====== EXERCISE DATA

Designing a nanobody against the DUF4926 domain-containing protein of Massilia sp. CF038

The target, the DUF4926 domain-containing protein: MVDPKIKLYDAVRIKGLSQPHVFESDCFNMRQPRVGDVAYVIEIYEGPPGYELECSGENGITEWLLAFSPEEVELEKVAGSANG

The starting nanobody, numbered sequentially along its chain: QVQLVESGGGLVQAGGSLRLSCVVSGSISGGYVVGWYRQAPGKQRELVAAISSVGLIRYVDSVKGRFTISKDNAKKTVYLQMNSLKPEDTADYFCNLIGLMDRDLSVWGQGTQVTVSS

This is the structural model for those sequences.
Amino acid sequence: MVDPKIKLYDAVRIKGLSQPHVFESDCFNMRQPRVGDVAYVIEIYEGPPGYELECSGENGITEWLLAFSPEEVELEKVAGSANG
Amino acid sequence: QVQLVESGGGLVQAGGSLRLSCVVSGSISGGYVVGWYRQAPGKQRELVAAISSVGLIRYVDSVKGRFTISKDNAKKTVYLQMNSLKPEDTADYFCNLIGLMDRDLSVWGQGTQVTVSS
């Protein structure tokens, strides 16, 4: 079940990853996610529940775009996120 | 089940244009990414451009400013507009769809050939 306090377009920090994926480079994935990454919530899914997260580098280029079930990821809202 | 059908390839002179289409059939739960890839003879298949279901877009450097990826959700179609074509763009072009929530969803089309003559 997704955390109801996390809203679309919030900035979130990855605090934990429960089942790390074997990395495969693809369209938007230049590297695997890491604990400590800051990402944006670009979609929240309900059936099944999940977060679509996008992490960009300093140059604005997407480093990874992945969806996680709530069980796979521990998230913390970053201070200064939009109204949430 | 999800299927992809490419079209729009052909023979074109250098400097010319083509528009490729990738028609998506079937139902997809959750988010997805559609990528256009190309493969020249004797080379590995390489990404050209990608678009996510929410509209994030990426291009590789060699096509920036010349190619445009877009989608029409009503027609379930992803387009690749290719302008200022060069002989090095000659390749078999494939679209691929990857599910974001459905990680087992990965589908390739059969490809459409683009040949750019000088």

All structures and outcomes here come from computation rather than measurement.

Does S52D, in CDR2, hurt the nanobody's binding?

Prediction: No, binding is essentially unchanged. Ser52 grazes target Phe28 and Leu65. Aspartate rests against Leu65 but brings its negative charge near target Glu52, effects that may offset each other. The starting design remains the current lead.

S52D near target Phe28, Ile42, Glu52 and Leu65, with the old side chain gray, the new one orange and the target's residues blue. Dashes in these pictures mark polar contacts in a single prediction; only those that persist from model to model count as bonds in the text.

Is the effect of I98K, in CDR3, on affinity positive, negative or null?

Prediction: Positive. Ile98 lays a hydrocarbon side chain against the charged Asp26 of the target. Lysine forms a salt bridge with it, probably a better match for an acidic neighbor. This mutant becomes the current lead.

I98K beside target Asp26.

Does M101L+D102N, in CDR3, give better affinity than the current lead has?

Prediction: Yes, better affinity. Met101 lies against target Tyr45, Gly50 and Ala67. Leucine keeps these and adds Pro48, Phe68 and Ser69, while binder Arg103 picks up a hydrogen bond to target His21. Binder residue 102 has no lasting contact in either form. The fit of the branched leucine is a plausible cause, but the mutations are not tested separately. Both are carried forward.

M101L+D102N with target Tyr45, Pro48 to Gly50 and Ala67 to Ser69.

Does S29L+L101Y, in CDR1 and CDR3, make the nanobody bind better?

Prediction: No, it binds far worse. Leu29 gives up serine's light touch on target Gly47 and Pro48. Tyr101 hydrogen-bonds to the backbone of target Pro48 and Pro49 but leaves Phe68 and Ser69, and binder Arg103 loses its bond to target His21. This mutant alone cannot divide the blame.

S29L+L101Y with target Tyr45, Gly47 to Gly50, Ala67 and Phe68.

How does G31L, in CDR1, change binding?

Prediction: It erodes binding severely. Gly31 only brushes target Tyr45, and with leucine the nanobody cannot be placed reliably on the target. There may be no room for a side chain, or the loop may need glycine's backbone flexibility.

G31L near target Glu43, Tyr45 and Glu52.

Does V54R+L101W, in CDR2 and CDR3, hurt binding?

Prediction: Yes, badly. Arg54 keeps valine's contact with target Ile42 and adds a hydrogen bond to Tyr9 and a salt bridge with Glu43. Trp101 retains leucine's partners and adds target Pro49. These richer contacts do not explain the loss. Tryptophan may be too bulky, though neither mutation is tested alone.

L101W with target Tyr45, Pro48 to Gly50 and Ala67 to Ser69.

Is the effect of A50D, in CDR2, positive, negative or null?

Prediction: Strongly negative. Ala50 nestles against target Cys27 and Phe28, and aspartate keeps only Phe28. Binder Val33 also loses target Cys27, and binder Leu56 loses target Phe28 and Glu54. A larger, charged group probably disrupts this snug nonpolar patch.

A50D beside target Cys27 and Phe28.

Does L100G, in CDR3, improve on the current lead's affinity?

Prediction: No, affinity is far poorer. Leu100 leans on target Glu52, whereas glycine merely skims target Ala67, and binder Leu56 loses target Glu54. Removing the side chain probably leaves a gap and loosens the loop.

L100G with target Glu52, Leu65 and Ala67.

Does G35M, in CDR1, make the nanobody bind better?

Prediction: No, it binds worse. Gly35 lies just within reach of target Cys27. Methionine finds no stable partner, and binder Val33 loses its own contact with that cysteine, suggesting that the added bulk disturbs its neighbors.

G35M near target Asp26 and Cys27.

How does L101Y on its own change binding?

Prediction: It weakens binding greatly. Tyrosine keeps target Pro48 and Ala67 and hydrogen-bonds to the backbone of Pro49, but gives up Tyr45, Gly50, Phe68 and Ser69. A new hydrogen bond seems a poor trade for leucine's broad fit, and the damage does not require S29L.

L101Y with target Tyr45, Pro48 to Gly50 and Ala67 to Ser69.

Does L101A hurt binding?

============

## [TASK DETAILS]
Looking through the data above, copy out each line in which the string "with" occurs.

## [EXERCISE RESULT]
S52D near target Phe28, Ile42, Glu52 and Leu65, with the old side chain gray, the new one orange and the target's residues blue. Dashes in these pictures mark polar contacts in a single prediction; only those that persist from model to model count as bonds in the text.
Prediction: Positive. Ile98 lays a hydrocarbon side chain against the charged Asp26 of the target. Lysine forms a salt bridge with it, probably a better match for an acidic neighbor. This mutant becomes the current lead.
M101L+D102N with target Tyr45, Pro48 to Gly50 and Ala67 to Ser69.
S29L+L101Y with target Tyr45, Gly47 to Gly50, Ala67 and Phe68.
Prediction: It erodes binding severely. Gly31 only brushes target Tyr45, and with leucine the nanobody cannot be placed reliably on the target. There may be no room for a side chain, or the loop may need glycine's backbone flexibility.
Prediction: Yes, badly. Arg54 keeps valine's contact with target Ile42 and adds a hydrogen bond to Tyr9 and a salt bridge with Glu43. Trp101 retains leucine's partners and adds target Pro49. These richer contacts do not explain the loss. Tryptophan may be too bulky, though neither mutation is tested alone.
L101W with target Tyr45, Pro48 to Gly50 and Ala67 to Ser69.
L100G with target Glu52, Leu65 and Ala67.
Prediction: No, it binds worse. Gly35 lies just within reach of target Cys27. Methionine finds no stable partner, and binder Val33 loses its own contact with that cysteine, suggesting that the added bulk disturbs its neighbors.
L101Y with target Tyr45, Pro48 to Gly50 and Ala67 to Ser69.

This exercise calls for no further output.